Author: Piers Torday

Piers Torday is an award winning and best selling writer for children, whose work has been translated into 14 languages and adapted for the stage. Books include The Last Wild trilogy (Guardian Children’s Fiction Prize), There May Be a Castle and The Lost Magician series (Teach Primary Book Award). Plays include The Box of Delights and Christmas Carol (Wilton’s Music Hall). He co-founded the Paul Torday Memorial Prize for Debut Novelists Over 60 and has been a judge for the Guardian Prize, the British Book Awards and the Costa Book Awards. His latest book is The Wild Before.

A Wisp of Wisdom raises £13,000 for Cameroon children

Very proud that, thanks to Tom Moorhouse and Lantana Publishing, our collection of African short stories, “Wisp of Wisdom: Animal Tales from the Cameroon”, has raised over £13,000 which will help put books into the hands of children who have none. And it’s in no small part down to your generosity – so thank you from all of us.

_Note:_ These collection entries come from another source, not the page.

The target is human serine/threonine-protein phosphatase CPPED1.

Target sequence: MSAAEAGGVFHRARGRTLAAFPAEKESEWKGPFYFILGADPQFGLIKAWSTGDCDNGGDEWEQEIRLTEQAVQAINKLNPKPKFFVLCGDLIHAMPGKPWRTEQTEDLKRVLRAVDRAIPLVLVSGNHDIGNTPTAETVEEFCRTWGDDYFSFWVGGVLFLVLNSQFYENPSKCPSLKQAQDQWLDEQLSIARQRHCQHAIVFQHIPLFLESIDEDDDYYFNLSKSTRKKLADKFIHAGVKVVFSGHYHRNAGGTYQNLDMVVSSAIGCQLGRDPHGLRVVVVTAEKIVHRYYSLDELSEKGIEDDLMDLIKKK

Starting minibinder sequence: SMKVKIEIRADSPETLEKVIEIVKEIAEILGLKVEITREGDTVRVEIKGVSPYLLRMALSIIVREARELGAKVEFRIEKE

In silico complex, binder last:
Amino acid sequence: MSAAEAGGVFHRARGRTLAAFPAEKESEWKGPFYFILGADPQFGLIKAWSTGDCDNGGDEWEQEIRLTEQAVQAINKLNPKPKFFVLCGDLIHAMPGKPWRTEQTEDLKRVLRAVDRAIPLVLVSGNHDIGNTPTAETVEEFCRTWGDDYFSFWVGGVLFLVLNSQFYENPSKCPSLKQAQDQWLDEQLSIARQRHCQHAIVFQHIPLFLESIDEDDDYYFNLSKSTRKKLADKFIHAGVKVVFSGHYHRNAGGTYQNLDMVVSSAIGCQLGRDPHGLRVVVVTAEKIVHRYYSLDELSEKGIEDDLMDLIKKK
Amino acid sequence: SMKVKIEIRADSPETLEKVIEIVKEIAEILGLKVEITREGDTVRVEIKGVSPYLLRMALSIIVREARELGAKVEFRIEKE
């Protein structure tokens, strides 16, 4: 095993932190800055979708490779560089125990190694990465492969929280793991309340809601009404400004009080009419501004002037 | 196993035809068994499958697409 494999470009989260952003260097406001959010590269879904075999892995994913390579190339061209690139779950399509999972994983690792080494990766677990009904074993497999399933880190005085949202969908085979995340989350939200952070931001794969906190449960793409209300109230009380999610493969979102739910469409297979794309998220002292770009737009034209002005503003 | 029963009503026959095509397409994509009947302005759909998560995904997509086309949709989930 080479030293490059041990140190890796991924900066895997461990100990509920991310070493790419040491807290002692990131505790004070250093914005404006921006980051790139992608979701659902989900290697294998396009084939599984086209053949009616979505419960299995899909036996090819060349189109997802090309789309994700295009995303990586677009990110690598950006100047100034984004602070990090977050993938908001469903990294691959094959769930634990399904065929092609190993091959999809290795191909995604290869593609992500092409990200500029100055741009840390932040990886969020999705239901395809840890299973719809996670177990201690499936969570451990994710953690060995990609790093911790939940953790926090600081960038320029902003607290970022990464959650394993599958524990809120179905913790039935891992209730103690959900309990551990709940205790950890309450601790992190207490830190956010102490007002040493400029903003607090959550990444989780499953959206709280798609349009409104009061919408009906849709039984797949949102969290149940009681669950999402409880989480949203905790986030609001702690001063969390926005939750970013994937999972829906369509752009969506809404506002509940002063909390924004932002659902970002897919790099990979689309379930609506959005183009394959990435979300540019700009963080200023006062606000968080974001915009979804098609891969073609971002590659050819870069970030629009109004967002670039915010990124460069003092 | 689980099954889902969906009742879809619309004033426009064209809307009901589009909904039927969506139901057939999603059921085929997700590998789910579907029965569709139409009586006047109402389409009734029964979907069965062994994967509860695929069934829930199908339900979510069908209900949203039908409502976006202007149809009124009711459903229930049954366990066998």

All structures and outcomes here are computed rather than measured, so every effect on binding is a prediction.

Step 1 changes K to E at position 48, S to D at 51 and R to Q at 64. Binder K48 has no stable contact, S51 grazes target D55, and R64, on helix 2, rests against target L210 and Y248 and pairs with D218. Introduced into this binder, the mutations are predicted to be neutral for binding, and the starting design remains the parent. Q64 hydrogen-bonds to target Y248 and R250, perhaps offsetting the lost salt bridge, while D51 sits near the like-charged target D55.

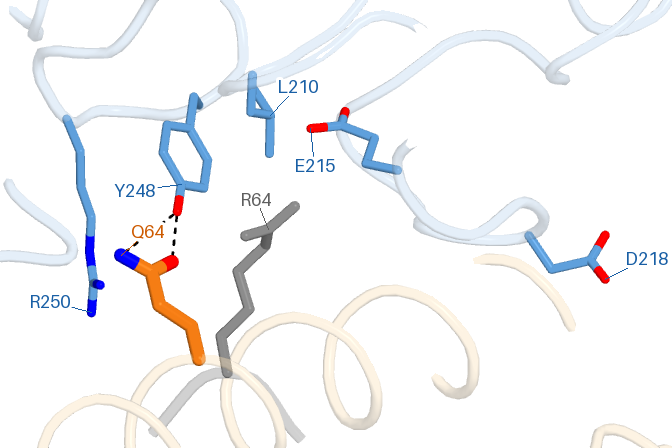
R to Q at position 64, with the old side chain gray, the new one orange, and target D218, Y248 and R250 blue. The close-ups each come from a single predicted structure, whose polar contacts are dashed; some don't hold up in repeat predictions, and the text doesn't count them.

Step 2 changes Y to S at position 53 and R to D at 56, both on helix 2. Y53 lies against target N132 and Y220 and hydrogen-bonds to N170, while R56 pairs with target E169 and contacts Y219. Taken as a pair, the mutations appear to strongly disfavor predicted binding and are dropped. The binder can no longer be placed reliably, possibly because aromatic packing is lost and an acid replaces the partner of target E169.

Read more about it at The Bookseller

Buy a copy here.

Visit Kester’s room in Spectrum Hall

Well, nearly. I can’t quite believe I am writing this, but I just returned from the most surreal but wondrous visit to the fantastic Story Museum in Oxford, and their fantastic new “Animal: A safari through stories” exhibition – featuring The Last Wild!

The show takes a very imaginative and comprehensvie look at all the different ways animals appear in stories – from Greek myths and African folktales to Wallace and Gromit and Maus. In keeping with their belief in the magic of stories, the Story of Museum has created their own incredible set of illusions.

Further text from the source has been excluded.